Exercise requirements:
Only one stretch of the data below should be repeated: the lines from the line containing "The target was" through the line containing "The starting design", inclusive, exactly as they are.

Supplied information:
=== Begin Enclosure ===

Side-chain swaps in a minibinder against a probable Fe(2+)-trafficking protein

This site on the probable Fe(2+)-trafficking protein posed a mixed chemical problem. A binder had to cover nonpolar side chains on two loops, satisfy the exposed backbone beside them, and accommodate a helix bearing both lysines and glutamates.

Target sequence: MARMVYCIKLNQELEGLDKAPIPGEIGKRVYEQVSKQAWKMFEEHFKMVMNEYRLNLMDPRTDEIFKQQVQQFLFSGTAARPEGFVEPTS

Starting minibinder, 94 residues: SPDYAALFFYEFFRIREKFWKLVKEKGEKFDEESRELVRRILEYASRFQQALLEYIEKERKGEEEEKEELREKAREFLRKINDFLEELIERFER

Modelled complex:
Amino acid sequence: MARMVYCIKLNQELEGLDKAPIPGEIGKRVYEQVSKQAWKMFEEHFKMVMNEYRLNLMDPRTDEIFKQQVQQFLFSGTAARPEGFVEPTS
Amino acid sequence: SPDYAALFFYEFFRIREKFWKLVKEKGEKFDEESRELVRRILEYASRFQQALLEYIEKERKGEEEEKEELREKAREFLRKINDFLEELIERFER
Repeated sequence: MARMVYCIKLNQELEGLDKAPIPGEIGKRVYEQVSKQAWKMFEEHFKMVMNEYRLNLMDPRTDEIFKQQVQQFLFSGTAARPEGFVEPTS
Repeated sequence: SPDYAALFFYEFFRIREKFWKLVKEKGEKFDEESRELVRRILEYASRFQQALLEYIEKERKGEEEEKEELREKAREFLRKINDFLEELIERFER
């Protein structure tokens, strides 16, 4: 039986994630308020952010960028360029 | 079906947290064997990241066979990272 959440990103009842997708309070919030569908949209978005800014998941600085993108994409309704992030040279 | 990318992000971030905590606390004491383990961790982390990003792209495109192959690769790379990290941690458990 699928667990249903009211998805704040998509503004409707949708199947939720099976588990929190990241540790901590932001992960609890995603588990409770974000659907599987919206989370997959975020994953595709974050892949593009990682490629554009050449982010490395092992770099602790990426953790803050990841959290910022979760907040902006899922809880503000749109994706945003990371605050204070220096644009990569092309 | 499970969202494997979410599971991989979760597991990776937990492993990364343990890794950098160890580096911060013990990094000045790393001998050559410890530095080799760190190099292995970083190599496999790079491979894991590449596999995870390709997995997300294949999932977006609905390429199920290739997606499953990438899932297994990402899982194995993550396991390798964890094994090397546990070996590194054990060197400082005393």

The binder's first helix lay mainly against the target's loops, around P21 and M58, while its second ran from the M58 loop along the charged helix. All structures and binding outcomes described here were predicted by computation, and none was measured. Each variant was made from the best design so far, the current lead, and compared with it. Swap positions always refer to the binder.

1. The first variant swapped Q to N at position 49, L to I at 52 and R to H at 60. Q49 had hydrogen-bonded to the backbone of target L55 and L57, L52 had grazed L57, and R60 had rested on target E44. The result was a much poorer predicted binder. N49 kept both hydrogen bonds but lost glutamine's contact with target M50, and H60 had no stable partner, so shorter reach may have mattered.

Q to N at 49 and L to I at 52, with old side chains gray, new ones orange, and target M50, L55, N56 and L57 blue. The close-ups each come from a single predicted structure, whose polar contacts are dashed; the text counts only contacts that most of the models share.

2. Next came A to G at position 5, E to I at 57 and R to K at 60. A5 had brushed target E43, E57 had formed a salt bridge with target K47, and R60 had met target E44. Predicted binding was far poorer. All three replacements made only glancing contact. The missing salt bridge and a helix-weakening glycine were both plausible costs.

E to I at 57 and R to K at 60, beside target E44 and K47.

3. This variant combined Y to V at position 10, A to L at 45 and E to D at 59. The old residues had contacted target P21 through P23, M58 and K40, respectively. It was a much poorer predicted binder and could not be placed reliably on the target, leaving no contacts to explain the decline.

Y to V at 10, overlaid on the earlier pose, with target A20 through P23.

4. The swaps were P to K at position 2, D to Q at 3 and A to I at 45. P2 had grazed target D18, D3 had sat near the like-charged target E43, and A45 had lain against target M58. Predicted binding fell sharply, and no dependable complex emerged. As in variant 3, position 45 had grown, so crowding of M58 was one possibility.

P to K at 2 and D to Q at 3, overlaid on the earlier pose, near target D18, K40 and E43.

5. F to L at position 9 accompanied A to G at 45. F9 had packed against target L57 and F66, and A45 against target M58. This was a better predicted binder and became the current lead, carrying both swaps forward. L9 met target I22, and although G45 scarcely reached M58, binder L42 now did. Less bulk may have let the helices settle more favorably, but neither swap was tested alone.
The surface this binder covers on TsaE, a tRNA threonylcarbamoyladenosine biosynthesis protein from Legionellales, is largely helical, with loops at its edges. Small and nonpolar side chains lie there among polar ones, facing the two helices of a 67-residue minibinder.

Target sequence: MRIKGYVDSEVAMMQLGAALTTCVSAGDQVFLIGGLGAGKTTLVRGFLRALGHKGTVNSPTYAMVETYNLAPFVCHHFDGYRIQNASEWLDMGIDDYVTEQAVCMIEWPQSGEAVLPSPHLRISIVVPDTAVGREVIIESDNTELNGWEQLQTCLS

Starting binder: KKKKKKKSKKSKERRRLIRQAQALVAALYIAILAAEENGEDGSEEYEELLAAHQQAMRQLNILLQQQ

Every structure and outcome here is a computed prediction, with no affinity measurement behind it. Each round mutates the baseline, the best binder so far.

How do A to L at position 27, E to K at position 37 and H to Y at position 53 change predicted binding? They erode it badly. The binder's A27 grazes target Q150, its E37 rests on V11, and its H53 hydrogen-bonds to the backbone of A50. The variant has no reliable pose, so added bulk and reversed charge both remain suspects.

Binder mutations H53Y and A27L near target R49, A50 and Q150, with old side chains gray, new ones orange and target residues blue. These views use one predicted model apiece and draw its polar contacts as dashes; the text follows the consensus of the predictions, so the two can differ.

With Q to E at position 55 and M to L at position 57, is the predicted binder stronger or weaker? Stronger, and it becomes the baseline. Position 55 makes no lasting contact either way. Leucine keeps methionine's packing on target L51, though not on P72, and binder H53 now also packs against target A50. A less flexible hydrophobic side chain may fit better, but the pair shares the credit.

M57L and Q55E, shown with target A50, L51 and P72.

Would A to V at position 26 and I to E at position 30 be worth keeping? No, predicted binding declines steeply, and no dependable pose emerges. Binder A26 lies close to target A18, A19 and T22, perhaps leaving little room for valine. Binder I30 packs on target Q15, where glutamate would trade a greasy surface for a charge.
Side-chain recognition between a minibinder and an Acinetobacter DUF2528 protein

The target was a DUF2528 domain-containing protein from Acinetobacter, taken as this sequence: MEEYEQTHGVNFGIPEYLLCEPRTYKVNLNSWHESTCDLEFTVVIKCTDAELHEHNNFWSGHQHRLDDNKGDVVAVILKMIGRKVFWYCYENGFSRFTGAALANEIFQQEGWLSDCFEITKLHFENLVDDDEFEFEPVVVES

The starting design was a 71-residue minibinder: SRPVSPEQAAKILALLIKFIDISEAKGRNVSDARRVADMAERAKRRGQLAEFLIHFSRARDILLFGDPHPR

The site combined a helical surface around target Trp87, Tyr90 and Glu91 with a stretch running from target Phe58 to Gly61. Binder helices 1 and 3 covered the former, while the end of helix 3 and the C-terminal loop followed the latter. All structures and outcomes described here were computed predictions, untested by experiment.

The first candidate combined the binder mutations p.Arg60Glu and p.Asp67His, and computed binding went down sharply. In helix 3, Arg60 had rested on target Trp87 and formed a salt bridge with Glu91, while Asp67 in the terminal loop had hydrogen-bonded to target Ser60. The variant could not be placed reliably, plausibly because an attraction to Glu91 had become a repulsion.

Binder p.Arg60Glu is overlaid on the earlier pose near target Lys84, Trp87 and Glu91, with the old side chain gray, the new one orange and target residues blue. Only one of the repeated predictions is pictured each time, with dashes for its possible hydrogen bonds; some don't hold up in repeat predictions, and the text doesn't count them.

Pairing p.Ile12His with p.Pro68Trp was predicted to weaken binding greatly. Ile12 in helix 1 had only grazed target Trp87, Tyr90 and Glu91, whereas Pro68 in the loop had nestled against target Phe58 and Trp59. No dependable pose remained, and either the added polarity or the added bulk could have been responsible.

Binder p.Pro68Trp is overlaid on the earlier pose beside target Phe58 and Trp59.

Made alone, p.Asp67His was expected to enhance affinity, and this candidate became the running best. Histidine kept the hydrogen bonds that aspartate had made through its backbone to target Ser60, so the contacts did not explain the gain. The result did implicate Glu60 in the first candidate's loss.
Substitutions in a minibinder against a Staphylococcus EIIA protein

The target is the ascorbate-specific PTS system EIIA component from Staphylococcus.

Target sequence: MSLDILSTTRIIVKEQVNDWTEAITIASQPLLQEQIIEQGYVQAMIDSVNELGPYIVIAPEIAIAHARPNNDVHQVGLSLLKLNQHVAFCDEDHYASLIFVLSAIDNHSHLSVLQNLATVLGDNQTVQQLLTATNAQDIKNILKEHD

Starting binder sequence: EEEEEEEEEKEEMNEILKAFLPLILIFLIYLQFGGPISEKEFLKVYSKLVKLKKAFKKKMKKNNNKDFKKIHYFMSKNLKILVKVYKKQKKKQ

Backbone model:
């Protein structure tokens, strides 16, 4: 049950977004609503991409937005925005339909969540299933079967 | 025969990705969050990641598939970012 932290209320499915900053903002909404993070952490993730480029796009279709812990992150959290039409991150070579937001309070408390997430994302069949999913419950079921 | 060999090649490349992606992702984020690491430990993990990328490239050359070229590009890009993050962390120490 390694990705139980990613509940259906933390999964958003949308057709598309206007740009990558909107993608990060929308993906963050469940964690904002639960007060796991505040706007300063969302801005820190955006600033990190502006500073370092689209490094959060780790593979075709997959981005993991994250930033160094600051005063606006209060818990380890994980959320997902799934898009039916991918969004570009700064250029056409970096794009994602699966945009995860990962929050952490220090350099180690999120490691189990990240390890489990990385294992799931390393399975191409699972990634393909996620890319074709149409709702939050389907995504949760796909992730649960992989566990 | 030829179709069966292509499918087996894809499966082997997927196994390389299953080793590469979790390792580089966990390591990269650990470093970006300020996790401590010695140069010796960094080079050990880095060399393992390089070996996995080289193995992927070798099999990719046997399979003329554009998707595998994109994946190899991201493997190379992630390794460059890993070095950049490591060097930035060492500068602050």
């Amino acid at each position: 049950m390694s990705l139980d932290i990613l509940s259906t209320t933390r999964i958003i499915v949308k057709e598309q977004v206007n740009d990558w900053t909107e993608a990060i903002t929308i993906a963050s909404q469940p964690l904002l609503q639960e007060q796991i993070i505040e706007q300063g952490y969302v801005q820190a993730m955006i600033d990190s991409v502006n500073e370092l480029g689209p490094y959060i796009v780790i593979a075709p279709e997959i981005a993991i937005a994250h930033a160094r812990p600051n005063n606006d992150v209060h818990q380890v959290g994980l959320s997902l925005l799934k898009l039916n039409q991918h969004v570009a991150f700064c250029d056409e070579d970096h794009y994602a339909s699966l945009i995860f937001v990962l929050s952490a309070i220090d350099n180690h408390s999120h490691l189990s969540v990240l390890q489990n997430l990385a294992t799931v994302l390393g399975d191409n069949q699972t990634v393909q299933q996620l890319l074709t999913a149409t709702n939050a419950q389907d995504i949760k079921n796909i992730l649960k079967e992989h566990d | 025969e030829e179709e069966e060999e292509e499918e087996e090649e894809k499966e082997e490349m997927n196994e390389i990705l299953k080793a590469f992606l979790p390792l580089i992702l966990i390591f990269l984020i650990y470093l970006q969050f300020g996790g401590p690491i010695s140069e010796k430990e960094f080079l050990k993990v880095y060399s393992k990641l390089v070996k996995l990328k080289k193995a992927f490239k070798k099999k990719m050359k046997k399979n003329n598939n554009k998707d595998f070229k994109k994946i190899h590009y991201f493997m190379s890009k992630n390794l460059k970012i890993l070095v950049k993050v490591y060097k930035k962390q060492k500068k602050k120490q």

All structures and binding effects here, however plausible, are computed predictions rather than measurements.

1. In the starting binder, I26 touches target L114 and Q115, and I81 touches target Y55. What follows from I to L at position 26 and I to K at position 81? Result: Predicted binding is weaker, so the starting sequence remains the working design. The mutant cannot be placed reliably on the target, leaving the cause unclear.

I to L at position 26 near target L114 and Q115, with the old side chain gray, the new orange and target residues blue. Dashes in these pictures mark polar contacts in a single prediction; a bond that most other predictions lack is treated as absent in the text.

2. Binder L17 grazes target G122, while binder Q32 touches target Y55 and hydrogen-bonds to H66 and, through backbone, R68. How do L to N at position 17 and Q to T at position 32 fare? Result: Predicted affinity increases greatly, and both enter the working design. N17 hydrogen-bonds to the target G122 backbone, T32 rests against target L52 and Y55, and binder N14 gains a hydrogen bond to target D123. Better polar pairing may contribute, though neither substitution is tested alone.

=== End Enclosure ===

Completed task:
The target was a DUF2528 domain-containing protein from Acinetobacter, taken as this sequence: MEEYEQTHGVNFGIPEYLLCEPRTYKVNLNSWHESTCDLEFTVVIKCTDAELHEHNNFWSGHQHRLDDNKGDVVAVILKMIGRKVFWYCYENGFSRFTGAALANEIFQQEGWLSDCFEITKLHFENLVDDDEFEFEPVVVES

The starting design was a 71-residue minibinder: SRPVSPEQAAKILALLIKFIDISEAKGRNVSDARRVADMAERAKRRGQLAEFLIHFSRARDILLFGDPHPR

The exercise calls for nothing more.